Saturday, November 26, 2005

Festina Lente

I have a love-hate relationship with the phrase above (which translates to "hurry, slowly," should your Latin be rusty). I love its elegance: in two words it sums up a state of grace I've rarely experienced. But I hate the smugness of its brevity. Imagine imparting this wisdom from a vantage point of perfect calm to some poor panicked slob running around in circles--or, better yet, being the poor panicked slob yourself--and I think you'll see what I mean.

I'm finding I have the same relationship with a lot of the terminology floating around to describe my symptoms. Take one of my current favorite phrases, post-exertional malaise. I felt a thunk of recognition when I came across it for the first time. I knew exactly what it meant: the weird and frightening disproportionate exhaustion that appeared without warning, the sick feeling as if my chest had gone hollow and metallic that had nothing to do with normal tiredness. How wonderful to be able to describe it so succinctly! How reassuring to find it has a name!

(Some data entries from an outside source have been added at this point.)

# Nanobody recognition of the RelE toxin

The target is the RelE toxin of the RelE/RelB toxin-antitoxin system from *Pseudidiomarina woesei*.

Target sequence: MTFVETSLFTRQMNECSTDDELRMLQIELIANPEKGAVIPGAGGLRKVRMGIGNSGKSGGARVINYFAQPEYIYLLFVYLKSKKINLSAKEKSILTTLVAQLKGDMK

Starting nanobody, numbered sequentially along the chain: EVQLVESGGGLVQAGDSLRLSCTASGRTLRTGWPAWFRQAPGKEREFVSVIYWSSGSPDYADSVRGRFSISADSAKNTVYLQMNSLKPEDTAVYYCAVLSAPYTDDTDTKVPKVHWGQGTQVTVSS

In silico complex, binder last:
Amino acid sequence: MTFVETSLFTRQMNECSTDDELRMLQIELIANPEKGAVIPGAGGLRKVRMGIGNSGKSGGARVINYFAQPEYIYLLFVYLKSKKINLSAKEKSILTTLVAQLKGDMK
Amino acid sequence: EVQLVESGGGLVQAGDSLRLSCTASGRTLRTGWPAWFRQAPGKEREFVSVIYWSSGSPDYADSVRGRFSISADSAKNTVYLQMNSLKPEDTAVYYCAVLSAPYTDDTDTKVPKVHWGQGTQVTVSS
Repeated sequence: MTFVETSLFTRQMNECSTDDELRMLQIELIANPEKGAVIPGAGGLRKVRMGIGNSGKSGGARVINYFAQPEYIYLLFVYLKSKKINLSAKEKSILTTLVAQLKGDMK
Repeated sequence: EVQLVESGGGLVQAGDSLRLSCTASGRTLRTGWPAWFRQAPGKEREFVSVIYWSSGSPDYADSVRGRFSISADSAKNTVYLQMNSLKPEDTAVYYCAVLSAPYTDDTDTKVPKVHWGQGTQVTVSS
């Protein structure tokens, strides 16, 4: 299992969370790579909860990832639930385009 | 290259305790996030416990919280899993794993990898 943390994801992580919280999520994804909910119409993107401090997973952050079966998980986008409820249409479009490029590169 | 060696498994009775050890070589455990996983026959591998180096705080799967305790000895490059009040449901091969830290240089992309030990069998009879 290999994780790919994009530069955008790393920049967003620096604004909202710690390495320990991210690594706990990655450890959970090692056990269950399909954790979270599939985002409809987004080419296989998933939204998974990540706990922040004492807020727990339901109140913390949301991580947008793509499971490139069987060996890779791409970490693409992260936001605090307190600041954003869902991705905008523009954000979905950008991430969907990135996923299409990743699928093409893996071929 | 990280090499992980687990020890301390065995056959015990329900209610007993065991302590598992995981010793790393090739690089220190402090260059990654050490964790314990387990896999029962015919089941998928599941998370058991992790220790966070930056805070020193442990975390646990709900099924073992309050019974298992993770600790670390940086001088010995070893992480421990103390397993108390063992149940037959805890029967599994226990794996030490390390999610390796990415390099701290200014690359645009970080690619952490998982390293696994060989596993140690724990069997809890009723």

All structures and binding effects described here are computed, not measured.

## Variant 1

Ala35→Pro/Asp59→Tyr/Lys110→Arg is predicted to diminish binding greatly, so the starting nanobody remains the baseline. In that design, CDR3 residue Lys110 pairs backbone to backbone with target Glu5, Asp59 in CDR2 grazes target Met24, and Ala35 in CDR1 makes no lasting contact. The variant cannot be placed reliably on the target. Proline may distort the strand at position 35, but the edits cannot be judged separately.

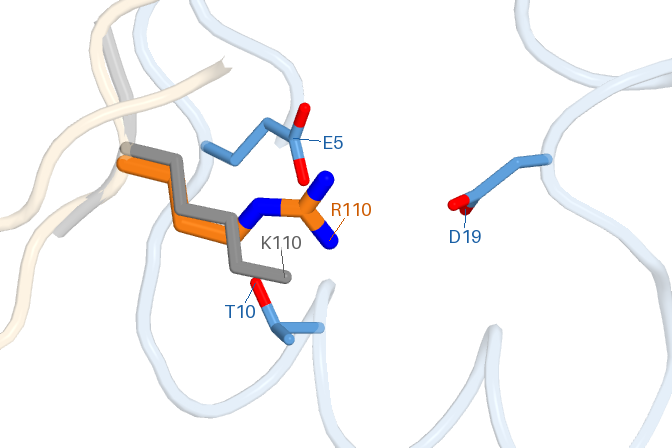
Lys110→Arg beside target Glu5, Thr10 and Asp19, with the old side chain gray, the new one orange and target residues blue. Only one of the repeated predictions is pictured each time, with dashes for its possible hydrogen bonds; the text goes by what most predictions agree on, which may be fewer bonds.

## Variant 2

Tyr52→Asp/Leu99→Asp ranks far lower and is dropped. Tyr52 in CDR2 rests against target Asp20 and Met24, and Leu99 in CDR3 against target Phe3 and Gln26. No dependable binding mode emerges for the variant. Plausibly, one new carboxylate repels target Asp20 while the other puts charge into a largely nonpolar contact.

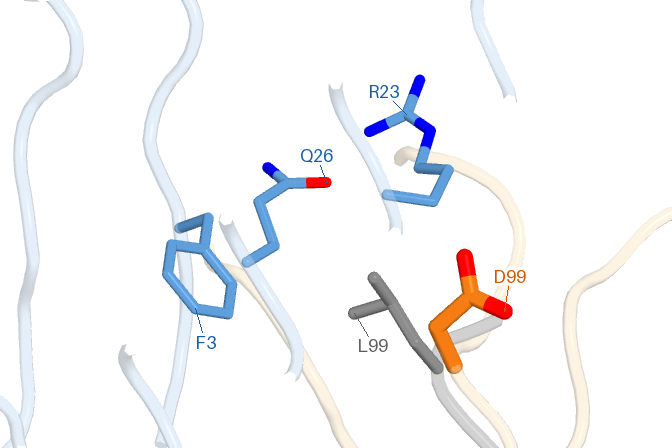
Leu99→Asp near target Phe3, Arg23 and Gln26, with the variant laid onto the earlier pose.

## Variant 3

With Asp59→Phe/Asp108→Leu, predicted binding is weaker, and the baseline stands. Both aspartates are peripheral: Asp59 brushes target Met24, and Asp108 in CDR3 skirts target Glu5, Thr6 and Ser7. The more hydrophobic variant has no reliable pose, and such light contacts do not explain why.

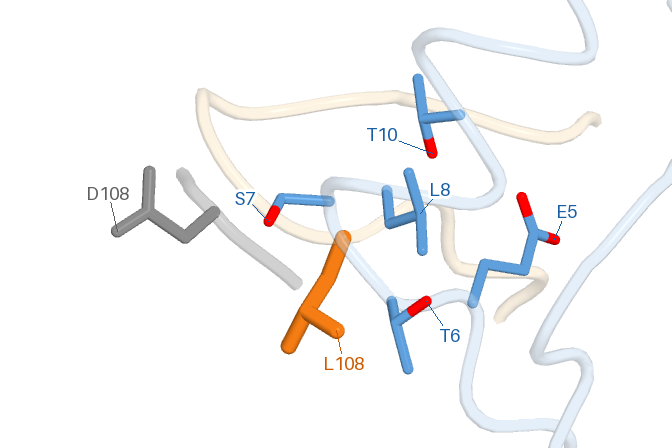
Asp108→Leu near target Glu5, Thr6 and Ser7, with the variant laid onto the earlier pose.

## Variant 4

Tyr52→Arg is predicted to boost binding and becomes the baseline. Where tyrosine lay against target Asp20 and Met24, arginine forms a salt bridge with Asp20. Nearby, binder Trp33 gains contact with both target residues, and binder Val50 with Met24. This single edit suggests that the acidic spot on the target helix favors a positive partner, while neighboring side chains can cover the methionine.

But, happy as I am to have found the phrase, I do have an uneasy relationship with it. Clinical economy has its price. Saying "I'm experiencing post-exertional malaise," or, even, "I find the post-exertional malaise I'm experiencing distressing," tidies up the messy reality and, alas, sounds more than a bit pretentious. The name transforms the experience, making it less frustrating and scary and pervasive than it is in real life; the phrase describes a discrete phenomenon, but when you know that running for the bus or moving a heavy box or even having a bad day at work might trigger a collapse, the fear of it becomes a constant presence.

Overall, though, I think the benefits outweigh the cost. I recognize the malaise more easily now that I have a name for it. When I first came across post-exertional malaise, I identified it as "that problem I have at the gym." Now I've come to realize that it's also a problem in my everyday life. As my energy dropped over the past year, I cut more and more items from my daily agenda, but continued checking them off at the same fast clip. Rushing out the door to work and pushing through until I came home left me too tired to do much else; cooking and cleaning became luxuries. Slowing down is helping a bit with that, although the apartment is still far from clean.

I also borrow a certain confidence from dealing with a named symptom rather than just my own experience of it. Other people have had this; I'm not just overreacting to a bit of tiredness. Other people have had this; it's probably not fatal. Other people have had this; I can learn from their experience. I'm more willing to talk about it and accommodate it, knowing that the definition is there to back me up.

So love-hate it is, and that's just fine. "Post-exertional malaise" may never come trippingly off my tongue--but it's there if I need it.